DATASET EXCERPTS:
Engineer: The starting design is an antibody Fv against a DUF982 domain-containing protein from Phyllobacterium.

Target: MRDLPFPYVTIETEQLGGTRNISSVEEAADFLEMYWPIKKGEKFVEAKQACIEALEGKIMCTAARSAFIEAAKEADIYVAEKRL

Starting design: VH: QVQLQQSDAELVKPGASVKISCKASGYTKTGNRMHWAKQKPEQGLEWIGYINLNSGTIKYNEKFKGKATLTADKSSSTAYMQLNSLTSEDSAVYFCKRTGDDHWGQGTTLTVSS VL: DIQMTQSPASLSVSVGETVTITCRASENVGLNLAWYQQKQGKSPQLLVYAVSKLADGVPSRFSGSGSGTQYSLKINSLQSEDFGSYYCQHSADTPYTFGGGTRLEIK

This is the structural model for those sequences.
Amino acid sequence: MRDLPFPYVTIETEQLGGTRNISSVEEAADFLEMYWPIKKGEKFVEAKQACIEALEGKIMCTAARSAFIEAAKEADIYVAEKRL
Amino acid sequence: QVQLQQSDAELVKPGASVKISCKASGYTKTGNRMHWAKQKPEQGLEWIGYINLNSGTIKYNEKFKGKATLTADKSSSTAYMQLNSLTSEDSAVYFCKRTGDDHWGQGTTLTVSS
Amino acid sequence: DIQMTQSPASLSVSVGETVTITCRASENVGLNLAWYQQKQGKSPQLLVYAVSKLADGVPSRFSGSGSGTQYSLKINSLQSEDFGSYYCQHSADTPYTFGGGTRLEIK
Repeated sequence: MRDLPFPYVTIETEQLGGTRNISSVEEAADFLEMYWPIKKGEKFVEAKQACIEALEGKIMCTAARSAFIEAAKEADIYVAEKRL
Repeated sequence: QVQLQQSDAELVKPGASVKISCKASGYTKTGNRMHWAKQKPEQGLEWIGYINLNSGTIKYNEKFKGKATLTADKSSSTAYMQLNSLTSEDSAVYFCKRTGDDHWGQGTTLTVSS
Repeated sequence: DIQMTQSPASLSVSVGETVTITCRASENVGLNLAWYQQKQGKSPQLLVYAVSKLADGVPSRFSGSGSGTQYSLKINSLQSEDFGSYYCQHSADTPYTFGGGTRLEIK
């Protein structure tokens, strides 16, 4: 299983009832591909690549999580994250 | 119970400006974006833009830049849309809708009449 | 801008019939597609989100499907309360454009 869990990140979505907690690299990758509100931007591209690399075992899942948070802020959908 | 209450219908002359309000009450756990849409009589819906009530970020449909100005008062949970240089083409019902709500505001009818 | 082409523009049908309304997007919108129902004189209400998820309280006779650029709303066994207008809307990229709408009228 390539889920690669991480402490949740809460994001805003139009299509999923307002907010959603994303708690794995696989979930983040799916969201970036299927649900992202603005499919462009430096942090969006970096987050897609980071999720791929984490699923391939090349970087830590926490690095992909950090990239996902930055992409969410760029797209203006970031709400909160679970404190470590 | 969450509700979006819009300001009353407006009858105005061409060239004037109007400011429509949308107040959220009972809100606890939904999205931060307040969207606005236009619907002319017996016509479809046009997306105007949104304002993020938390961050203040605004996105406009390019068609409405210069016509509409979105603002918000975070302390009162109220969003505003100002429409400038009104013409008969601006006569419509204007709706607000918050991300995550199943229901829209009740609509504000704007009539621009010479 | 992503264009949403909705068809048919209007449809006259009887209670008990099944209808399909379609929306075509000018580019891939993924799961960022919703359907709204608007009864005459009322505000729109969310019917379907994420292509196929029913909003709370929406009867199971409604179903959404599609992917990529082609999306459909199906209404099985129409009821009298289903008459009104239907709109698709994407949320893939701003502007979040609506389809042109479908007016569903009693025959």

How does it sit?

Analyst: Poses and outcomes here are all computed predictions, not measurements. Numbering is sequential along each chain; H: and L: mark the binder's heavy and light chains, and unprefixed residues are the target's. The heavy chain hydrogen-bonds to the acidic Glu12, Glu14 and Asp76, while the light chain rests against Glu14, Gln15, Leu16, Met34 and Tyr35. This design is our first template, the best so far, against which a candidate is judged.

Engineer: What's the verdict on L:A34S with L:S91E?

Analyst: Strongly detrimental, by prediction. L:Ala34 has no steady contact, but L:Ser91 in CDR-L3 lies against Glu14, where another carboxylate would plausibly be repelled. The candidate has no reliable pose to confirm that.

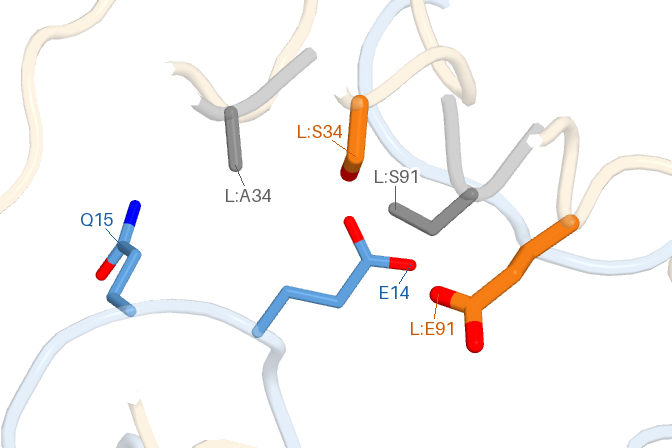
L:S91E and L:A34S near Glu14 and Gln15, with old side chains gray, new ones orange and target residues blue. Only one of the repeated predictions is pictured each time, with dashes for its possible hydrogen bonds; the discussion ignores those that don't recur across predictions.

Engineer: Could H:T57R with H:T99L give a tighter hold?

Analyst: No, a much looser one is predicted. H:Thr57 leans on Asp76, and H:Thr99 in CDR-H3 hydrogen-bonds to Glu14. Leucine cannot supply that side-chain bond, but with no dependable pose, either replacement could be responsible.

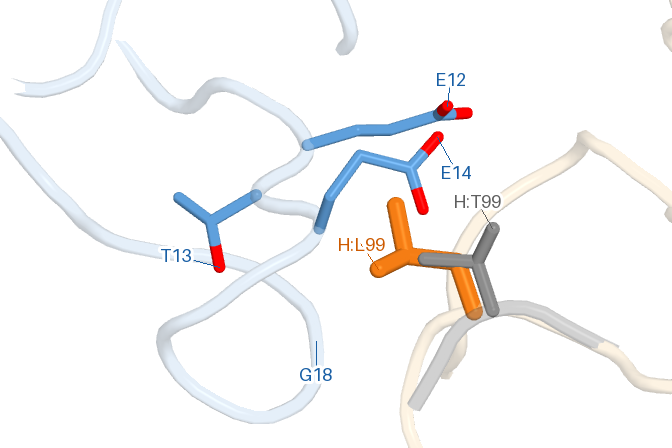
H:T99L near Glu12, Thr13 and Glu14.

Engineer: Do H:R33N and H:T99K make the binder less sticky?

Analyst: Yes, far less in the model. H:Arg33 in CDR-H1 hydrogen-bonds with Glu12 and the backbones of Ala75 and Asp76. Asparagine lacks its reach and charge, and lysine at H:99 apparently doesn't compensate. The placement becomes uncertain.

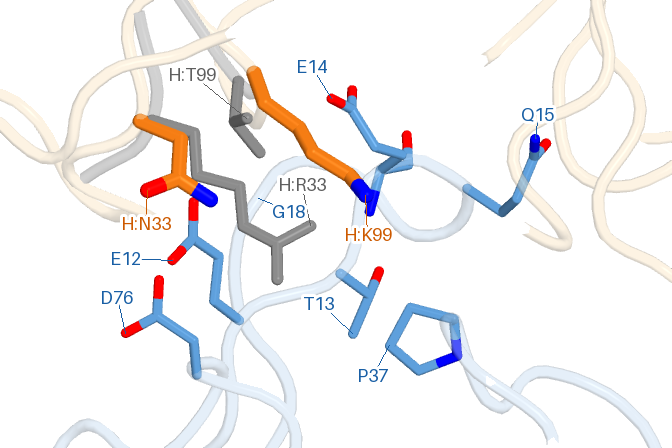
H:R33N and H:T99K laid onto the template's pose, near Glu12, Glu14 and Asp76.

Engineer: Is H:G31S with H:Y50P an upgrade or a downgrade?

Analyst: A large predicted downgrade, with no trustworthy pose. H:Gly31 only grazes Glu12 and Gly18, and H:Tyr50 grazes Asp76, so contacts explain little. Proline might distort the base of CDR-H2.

REQUIRED ACTION: Take from the material every line that holds "DIQMTQSPASLSVSVGETVTITCRASENVGLNLAWYQQKQGKSPQLLVYAVSKLADGVPSRFSGSGSGTQYSLKINSLQSEDFGSYYCQHSADTPYTFGGGTRLEIK".

THE COMPLETED TASK:
Starting design: VH: QVQLQQSDAELVKPGASVKISCKASGYTKTGNRMHWAKQKPEQGLEWIGYINLNSGTIKYNEKFKGKATLTADKSSSTAYMQLNSLTSEDSAVYFCKRTGDDHWGQGTTLTVSS VL: DIQMTQSPASLSVSVGETVTITCRASENVGLNLAWYQQKQGKSPQLLVYAVSKLADGVPSRFSGSGSGTQYSLKINSLQSEDFGSYYCQHSADTPYTFGGGTRLEIK
Amino acid sequence: DIQMTQSPASLSVSVGETVTITCRASENVGLNLAWYQQKQGKSPQLLVYAVSKLADGVPSRFSGSGSGTQYSLKINSLQSEDFGSYYCQHSADTPYTFGGGTRLEIK
Repeated sequence: DIQMTQSPASLSVSVGETVTITCRASENVGLNLAWYQQKQGKSPQLLVYAVSKLADGVPSRFSGSGSGTQYSLKINSLQSEDFGSYYCQHSADTPYTFGGGTRLEIK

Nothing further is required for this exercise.